**ABOUT THIS TASK:**
Repeat, word for word, all the data that follows, and exclude the pictures.

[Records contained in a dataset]
:::::

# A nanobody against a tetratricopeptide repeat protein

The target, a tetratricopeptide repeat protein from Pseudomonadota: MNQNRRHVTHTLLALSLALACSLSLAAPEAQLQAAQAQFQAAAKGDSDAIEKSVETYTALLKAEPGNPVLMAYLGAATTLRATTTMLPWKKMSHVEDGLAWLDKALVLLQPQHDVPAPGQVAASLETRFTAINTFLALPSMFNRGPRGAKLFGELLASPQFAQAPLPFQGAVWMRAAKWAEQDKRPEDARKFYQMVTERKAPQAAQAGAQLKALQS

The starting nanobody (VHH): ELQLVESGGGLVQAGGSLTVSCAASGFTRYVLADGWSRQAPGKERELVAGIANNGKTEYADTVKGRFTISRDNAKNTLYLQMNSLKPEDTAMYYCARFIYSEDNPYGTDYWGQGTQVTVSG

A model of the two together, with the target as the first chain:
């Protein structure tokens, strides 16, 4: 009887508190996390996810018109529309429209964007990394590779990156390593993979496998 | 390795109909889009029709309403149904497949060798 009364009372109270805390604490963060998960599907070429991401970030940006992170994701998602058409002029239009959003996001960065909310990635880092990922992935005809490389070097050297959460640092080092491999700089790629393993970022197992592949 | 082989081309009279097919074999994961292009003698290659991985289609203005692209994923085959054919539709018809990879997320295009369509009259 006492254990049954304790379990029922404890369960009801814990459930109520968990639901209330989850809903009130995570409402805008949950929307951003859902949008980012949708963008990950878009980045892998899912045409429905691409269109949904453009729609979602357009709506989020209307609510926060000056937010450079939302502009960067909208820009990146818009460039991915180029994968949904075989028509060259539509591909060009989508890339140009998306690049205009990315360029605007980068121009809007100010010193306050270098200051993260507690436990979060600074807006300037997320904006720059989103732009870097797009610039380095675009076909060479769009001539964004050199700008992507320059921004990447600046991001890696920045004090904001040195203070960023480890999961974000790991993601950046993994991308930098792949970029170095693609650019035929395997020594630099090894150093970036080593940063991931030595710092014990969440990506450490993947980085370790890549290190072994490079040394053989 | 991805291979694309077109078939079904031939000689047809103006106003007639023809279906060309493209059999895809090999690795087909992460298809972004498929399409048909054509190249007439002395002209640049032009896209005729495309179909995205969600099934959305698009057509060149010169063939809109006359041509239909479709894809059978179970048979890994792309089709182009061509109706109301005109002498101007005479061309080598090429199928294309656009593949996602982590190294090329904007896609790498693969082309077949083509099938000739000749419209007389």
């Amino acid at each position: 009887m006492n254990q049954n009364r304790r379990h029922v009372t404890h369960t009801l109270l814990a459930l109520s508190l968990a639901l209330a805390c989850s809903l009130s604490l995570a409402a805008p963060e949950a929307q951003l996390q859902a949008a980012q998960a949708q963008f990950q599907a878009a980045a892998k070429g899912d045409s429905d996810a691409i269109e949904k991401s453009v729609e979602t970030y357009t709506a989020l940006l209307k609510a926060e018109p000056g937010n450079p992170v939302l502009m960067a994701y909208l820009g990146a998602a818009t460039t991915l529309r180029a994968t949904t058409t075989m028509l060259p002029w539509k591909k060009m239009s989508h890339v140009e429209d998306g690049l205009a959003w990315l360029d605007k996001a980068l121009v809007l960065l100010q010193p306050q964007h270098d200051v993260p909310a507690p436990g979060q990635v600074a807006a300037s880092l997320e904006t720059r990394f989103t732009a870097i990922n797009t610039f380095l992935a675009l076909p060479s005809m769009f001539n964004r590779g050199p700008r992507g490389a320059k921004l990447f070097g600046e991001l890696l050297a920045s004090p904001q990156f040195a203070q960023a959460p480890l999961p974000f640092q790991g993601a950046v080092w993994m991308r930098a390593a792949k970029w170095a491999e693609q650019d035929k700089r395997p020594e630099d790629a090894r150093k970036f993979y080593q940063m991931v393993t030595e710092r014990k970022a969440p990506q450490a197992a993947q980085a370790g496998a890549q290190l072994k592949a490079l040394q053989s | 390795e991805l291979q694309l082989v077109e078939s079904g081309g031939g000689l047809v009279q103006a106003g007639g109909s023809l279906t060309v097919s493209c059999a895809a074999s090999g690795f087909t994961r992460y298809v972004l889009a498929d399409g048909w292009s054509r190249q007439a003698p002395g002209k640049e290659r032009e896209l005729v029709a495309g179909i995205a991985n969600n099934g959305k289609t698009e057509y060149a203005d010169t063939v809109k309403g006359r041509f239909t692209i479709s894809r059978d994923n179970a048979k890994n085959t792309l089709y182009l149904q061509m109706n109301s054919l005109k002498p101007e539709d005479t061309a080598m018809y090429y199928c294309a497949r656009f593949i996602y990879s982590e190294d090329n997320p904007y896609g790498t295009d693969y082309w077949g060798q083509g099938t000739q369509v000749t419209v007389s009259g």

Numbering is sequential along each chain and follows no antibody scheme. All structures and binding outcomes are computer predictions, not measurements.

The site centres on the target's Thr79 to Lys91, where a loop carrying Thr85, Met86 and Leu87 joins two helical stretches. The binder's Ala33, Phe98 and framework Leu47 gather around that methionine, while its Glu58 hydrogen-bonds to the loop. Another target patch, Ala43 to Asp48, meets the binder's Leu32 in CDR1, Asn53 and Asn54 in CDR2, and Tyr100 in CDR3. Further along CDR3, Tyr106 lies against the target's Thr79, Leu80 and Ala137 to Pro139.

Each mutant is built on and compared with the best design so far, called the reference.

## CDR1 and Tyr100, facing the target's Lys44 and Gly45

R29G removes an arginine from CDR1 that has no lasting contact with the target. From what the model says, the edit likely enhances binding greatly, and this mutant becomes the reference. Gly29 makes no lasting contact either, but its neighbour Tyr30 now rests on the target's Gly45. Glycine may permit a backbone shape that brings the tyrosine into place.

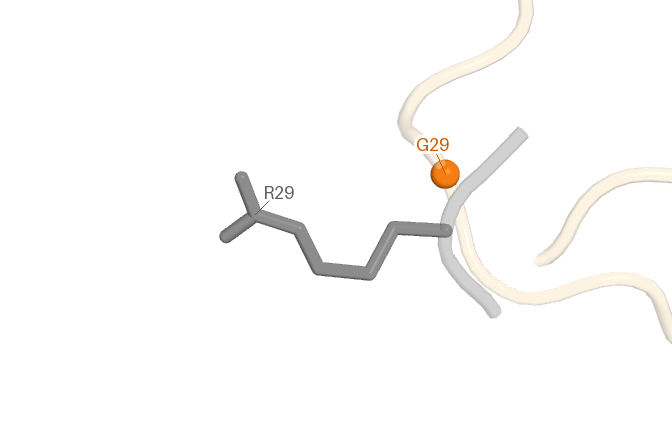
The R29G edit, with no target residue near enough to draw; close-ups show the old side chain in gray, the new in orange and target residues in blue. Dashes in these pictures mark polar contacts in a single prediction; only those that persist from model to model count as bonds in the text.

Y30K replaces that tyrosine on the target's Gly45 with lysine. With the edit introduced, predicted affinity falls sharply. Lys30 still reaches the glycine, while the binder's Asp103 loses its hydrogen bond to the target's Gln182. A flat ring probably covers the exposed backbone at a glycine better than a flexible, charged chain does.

:::::

**EXERCISE RESULT:**
# A nanobody against a tetratricopeptide repeat protein

The target, a tetratricopeptide repeat protein from Pseudomonadota: MNQNRRHVTHTLLALSLALACSLSLAAPEAQLQAAQAQFQAAAKGDSDAIEKSVETYTALLKAEPGNPVLMAYLGAATTLRATTTMLPWKKMSHVEDGLAWLDKALVLLQPQHDVPAPGQVAASLETRFTAINTFLALPSMFNRGPRGAKLFGELLASPQFAQAPLPFQGAVWMRAAKWAEQDKRPEDARKFYQMVTERKAPQAAQAGAQLKALQS

The starting nanobody (VHH): ELQLVESGGGLVQAGGSLTVSCAASGFTRYVLADGWSRQAPGKERELVAGIANNGKTEYADTVKGRFTISRDNAKNTLYLQMNSLKPEDTAMYYCARFIYSEDNPYGTDYWGQGTQVTVSG

A model of the two together, with the target as the first chain:
């Protein structure tokens, strides 16, 4: 009887508190996390996810018109529309429209964007990394590779990156390593993979496998 | 390795109909889009029709309403149904497949060798 009364009372109270805390604490963060998960599907070429991401970030940006992170994701998602058409002029239009959003996001960065909310990635880092990922992935005809490389070097050297959460640092080092491999700089790629393993970022197992592949 | 082989081309009279097919074999994961292009003698290659991985289609203005692209994923085959054919539709018809990879997320295009369509009259 006492254990049954304790379990029922404890369960009801814990459930109520968990639901209330989850809903009130995570409402805008949950929307951003859902949008980012949708963008990950878009980045892998899912045409429905691409269109949904453009729609979602357009709506989020209307609510926060000056937010450079939302502009960067909208820009990146818009460039991915180029994968949904075989028509060259539509591909060009989508890339140009998306690049205009990315360029605007980068121009809007100010010193306050270098200051993260507690436990979060600074807006300037997320904006720059989103732009870097797009610039380095675009076909060479769009001539964004050199700008992507320059921004990447600046991001890696920045004090904001040195203070960023480890999961974000790991993601950046993994991308930098792949970029170095693609650019035929395997020594630099090894150093970036080593940063991931030595710092014990969440990506450490993947980085370790890549290190072994490079040394053989 | 991805291979694309077109078939079904031939000689047809103006106003007639023809279906060309493209059999895809090999690795087909992460298809972004498929399409048909054509190249007439002395002209640049032009896209005729495309179909995205969600099934959305698009057509060149010169063939809109006359041509239909479709894809059978179970048979890994792309089709182009061509109706109301005109002498101007005479061309080598090429199928294309656009593949996602982590190294090329904007896609790498693969082309077949083509099938000739000749419209007389």
């Amino acid at each position: 009887m006492n254990q049954n009364r304790r379990h029922v009372t404890h369960t009801l109270l814990a459930l109520s508190l968990a639901l209330a805390c989850s809903l009130s604490l995570a409402a805008p963060e949950a929307q951003l996390q859902a949008a980012q998960a949708q963008f990950q599907a878009a980045a892998k070429g899912d045409s429905d996810a691409i269109e949904k991401s453009v729609e979602t970030y357009t709506a989020l940006l209307k609510a926060e018109p000056g937010n450079p992170v939302l502009m960067a994701y909208l820009g990146a998602a818009t460039t991915l529309r180029a994968t949904t058409t075989m028509l060259p002029w539509k591909k060009m239009s989508h890339v140009e429209d998306g690049l205009a959003w990315l360029d605007k996001a980068l121009v809007l960065l100010q010193p306050q964007h270098d200051v993260p909310a507690p436990g979060q990635v600074a807006a300037s880092l997320e904006t720059r990394f989103t732009a870097i990922n797009t610039f380095l992935a675009l076909p060479s005809m769009f001539n964004r590779g050199p700008r992507g490389a320059k921004l990447f070097g600046e991001l890696l050297a920045s004090p904001q990156f040195a203070q960023a959460p480890l999961p974000f640092q790991g993601a950046v080092w993994m991308r930098a390593a792949k970029w170095a491999e693609q650019d035929k700089r395997p020594e630099d790629a090894r150093k970036f993979y080593q940063m991931v393993t030595e710092r014990k970022a969440p990506q450490a197992a993947q980085a370790g496998a890549q290190l072994k592949a490079l040394q053989s | 390795e991805l291979q694309l082989v077109e078939s079904g081309g031939g000689l047809v009279q103006a106003g007639g109909s023809l279906t060309v097919s493209c059999a895809a074999s090999g690795f087909t994961r992460y298809v972004l889009a498929d399409g048909w292009s054509r190249q007439a003698p002395g002209k640049e290659r032009e896209l005729v029709a495309g179909i995205a991985n969600n099934g959305k289609t698009e057509y060149a203005d010169t063939v809109k309403g006359r041509f239909t692209i479709s894809r059978d994923n179970a048979k890994n085959t792309l089709y182009l149904q061509m109706n109301s054919l005109k002498p101007e539709d005479t061309a080598m018809y090429y199928c294309a497949r656009f593949i996602y990879s982590e190294d090329n997320p904007y896609g790498t295009d693969y082309w077949g060798q083509g099938t000739q369509v000749t419209v007389s009259g």

Numbering is sequential along each chain and follows no antibody scheme. All structures and binding outcomes are computer predictions, not measurements.

The site centres on the target's Thr79 to Lys91, where a loop carrying Thr85, Met86 and Leu87 joins two helical stretches. The binder's Ala33, Phe98 and framework Leu47 gather around that methionine, while its Glu58 hydrogen-bonds to the loop. Another target patch, Ala43 to Asp48, meets the binder's Leu32 in CDR1, Asn53 and Asn54 in CDR2, and Tyr100 in CDR3. Further along CDR3, Tyr106 lies against the target's Thr79, Leu80 and Ala137 to Pro139.

Each mutant is built on and compared with the best design so far, called the reference.

## CDR1 and Tyr100, facing the target's Lys44 and Gly45

R29G removes an arginine from CDR1 that has no lasting contact with the target. From what the model says, the edit likely enhances binding greatly, and this mutant becomes the reference. Gly29 makes no lasting contact either, but its neighbour Tyr30 now rests on the target's Gly45. Glycine may permit a backbone shape that brings the tyrosine into place.

The R29G edit, with no target residue near enough to draw; close-ups show the old side chain in gray, the new in orange and target residues in blue. Dashes in these pictures mark polar contacts in a single prediction; only those that persist from model to model count as bonds in the text.

Y30K replaces that tyrosine on the target's Gly45 with lysine. With the edit introduced, predicted affinity falls sharply. Lys30 still reaches the glycine, while the binder's Asp103 loses its hydrogen bond to the target's Gln182. A flat ring probably covers the exposed backbone at a glycine better than a flexible, charged chain does.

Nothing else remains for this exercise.